#### EXERCISE PROMPT
The answer must consist of each line below that contains the word "archaeal", copied in full.

#### RECORDS SHOWN
:::

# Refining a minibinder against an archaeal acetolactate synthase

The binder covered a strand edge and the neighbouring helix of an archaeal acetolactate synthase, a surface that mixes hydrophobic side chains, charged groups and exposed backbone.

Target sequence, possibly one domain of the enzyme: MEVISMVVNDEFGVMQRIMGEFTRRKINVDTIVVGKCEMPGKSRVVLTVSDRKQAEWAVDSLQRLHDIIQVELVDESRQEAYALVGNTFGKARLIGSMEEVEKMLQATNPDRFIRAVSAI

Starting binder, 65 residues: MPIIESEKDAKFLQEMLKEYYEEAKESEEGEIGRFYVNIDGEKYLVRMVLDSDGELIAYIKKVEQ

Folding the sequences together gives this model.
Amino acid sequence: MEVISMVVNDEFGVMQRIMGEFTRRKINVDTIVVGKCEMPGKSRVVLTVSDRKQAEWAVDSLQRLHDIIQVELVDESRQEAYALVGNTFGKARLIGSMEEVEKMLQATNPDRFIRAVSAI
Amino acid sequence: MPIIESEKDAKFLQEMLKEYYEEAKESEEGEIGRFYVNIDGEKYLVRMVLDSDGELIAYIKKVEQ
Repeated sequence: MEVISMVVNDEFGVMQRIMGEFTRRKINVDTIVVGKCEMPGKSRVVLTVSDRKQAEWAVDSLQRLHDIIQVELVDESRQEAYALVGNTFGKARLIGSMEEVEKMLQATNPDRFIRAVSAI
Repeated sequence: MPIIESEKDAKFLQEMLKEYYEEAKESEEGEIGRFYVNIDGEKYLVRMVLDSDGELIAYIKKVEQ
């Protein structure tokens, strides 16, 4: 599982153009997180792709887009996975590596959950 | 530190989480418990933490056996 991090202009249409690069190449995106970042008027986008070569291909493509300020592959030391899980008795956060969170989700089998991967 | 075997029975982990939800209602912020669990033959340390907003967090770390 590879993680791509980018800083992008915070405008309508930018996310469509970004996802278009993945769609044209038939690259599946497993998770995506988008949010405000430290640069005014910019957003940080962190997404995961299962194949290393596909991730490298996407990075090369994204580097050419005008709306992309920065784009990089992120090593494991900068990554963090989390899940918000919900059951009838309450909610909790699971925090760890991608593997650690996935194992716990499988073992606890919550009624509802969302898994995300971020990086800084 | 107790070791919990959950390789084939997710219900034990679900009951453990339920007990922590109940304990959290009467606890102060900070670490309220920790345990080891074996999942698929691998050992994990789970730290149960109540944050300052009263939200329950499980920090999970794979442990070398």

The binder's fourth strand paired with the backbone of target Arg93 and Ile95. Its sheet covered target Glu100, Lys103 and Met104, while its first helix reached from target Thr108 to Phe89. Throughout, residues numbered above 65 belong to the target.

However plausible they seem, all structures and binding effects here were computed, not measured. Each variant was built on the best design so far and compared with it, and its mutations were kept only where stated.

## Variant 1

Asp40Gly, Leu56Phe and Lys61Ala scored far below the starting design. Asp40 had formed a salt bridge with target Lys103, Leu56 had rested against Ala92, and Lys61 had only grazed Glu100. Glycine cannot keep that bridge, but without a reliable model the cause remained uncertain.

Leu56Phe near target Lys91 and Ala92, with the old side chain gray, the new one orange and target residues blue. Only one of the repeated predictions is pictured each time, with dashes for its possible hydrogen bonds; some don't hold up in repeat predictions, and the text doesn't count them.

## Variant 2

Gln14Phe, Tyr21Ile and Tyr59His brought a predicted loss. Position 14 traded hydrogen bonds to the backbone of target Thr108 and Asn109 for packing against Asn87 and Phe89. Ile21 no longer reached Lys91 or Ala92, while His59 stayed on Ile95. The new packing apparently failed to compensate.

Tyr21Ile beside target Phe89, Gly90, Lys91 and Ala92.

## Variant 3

:::

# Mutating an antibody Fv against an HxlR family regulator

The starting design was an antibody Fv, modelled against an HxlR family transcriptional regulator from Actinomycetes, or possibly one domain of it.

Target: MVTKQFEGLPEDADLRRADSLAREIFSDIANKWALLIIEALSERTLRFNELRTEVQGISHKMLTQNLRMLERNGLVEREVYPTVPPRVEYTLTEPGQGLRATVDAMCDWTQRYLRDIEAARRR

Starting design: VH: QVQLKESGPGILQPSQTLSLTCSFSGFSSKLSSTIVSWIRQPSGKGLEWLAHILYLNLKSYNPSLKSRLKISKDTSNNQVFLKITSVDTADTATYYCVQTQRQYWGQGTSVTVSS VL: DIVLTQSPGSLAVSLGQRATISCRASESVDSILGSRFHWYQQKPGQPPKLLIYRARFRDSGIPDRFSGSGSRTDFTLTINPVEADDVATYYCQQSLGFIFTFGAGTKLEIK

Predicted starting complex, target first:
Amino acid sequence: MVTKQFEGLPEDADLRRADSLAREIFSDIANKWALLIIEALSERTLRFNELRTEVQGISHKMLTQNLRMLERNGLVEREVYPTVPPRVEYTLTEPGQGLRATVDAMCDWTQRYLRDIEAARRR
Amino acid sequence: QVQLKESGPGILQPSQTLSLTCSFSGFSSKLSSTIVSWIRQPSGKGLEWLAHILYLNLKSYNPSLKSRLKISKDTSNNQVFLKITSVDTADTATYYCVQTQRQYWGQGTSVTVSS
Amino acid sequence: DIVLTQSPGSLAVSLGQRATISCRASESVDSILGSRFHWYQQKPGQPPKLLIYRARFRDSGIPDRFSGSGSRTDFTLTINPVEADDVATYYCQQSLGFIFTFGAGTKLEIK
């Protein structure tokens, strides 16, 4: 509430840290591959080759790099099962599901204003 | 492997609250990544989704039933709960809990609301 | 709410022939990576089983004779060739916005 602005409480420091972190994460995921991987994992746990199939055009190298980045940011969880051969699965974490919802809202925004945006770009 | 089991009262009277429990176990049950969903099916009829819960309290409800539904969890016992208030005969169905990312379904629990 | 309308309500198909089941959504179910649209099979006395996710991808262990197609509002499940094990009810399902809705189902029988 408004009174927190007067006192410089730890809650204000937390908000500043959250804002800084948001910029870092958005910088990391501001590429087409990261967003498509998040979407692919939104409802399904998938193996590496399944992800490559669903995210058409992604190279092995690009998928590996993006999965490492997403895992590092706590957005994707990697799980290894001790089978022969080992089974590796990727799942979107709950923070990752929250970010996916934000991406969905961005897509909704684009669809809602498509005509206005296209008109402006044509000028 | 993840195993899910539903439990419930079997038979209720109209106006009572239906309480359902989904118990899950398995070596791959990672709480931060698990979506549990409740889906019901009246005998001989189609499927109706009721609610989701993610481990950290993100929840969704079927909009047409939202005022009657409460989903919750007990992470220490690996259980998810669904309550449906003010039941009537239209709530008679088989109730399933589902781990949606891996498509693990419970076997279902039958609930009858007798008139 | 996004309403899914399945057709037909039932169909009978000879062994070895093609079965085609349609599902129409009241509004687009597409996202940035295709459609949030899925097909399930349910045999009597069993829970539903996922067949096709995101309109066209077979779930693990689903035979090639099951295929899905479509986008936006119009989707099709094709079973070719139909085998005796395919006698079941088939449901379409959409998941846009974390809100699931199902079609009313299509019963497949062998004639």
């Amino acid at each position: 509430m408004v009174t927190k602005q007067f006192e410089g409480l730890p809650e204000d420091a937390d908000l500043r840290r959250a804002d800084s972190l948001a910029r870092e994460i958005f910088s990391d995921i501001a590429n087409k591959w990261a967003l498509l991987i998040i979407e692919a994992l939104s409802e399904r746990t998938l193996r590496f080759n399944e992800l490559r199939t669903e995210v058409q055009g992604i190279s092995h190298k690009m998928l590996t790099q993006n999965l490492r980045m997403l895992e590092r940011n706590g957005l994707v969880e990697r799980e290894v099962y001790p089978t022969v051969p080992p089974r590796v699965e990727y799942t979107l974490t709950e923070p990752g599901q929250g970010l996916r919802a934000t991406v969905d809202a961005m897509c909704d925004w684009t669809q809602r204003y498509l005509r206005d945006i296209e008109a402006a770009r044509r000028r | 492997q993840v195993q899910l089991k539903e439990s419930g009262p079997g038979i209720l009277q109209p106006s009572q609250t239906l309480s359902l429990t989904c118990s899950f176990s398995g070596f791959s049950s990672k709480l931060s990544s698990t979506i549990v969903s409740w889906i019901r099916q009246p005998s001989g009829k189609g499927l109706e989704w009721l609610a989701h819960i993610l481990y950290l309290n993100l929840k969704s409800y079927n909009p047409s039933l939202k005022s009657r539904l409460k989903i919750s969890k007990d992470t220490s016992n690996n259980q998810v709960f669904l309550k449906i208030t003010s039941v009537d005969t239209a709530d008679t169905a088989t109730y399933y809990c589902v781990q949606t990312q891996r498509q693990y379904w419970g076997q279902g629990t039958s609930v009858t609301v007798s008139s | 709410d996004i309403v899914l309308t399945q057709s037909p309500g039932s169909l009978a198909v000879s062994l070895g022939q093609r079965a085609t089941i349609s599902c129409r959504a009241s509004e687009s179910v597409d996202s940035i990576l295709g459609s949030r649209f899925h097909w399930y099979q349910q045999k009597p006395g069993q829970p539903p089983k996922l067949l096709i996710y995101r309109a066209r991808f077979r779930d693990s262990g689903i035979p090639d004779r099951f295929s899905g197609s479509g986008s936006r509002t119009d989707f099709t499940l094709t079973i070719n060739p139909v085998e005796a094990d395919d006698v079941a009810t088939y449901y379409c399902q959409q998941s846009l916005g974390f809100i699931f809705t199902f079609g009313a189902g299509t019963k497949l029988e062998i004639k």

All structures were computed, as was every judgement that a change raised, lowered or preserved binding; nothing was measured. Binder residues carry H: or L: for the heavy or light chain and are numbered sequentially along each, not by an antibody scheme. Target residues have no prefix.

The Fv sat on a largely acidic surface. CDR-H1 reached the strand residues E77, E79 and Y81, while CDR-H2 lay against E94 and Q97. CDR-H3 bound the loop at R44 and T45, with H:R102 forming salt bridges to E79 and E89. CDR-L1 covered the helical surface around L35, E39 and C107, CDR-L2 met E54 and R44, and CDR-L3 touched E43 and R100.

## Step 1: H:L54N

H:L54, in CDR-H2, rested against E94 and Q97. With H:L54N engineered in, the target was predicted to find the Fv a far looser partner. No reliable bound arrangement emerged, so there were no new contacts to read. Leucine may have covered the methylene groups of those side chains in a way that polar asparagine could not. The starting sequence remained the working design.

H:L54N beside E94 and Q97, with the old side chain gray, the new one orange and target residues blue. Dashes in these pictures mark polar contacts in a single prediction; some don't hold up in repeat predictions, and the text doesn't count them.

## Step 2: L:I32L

:::

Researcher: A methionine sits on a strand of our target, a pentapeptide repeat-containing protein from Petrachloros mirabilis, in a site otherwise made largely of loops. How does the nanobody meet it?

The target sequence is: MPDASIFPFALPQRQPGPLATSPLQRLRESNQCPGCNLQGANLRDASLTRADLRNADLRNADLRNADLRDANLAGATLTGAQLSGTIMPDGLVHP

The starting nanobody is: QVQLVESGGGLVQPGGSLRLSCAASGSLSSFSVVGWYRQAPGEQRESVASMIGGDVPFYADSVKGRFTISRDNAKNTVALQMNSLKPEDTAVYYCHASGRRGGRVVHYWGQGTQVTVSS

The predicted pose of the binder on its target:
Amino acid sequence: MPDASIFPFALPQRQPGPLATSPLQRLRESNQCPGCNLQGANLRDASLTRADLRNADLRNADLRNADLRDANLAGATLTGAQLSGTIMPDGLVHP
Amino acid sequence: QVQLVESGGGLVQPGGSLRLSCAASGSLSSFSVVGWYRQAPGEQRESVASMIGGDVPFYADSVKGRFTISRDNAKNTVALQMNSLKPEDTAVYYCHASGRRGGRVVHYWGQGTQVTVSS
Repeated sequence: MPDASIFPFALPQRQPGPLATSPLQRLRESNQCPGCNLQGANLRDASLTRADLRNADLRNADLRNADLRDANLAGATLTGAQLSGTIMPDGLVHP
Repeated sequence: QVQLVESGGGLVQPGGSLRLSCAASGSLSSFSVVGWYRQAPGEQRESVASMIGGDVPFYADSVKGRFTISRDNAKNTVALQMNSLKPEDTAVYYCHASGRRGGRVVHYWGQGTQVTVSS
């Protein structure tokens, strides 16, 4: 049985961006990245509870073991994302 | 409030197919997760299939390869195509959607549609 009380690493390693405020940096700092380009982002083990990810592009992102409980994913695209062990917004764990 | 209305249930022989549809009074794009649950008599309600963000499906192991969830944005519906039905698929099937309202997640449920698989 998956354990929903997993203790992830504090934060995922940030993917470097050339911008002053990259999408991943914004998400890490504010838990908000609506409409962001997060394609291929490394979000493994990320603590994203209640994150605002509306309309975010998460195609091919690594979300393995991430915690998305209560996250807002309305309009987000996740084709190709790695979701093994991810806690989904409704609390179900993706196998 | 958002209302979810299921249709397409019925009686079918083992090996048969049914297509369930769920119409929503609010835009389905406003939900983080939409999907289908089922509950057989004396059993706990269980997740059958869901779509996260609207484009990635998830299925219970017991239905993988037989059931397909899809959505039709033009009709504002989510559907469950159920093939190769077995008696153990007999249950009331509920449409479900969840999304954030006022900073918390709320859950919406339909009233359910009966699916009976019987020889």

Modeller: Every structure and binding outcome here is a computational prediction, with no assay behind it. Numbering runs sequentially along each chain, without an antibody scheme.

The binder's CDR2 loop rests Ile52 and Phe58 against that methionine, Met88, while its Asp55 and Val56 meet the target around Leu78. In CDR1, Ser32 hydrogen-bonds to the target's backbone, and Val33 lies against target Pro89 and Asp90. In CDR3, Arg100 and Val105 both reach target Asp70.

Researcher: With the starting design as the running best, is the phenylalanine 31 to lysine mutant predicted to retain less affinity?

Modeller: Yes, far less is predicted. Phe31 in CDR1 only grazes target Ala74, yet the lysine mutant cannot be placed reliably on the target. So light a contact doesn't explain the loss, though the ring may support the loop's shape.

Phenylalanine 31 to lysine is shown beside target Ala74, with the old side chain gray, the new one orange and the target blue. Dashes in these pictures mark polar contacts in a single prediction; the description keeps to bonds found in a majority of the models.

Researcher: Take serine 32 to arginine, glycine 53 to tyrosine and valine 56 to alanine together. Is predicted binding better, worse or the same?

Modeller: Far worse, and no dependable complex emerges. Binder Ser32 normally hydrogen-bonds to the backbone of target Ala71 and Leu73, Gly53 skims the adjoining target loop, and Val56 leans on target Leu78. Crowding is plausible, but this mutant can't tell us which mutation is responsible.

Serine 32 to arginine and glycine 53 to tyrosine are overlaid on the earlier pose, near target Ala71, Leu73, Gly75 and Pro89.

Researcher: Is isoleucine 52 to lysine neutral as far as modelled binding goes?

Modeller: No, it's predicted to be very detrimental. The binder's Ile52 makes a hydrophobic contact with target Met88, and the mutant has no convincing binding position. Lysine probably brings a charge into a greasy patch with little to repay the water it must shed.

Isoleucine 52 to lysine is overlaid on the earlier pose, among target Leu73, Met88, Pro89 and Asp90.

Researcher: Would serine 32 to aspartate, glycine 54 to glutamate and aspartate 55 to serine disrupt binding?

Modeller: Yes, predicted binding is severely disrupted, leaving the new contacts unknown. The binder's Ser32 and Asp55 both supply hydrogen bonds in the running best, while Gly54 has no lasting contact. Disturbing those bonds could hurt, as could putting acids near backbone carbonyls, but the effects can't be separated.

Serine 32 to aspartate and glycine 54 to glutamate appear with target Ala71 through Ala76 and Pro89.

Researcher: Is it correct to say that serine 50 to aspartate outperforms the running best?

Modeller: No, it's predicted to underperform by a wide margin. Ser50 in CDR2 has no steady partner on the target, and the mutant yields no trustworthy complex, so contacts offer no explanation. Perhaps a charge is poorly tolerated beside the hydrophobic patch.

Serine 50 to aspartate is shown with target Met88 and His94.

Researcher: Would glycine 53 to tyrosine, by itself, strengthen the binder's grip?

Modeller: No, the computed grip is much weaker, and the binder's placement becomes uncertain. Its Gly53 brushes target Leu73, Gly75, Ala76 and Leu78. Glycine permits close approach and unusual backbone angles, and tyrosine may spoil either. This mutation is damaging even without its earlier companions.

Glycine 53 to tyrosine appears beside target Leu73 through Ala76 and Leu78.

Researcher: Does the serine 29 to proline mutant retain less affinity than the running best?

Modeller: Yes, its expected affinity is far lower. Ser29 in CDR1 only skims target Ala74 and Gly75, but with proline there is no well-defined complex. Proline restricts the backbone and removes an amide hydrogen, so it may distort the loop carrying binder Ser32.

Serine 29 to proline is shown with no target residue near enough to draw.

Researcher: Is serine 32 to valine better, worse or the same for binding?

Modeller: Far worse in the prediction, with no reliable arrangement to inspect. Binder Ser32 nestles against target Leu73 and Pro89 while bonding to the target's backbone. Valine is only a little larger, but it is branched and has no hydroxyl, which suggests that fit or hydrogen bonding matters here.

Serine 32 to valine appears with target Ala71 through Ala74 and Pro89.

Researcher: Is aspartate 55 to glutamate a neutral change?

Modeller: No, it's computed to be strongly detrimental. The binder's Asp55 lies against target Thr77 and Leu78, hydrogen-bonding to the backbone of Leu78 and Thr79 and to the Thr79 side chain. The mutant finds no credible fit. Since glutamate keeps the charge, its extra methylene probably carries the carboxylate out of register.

:::

#### WRITTEN REPLY
# Refining a minibinder against an archaeal acetolactate synthase
The binder covered a strand edge and the neighbouring helix of an archaeal acetolactate synthase, a surface that mixes hydrophobic side chains, charged groups and exposed backbone.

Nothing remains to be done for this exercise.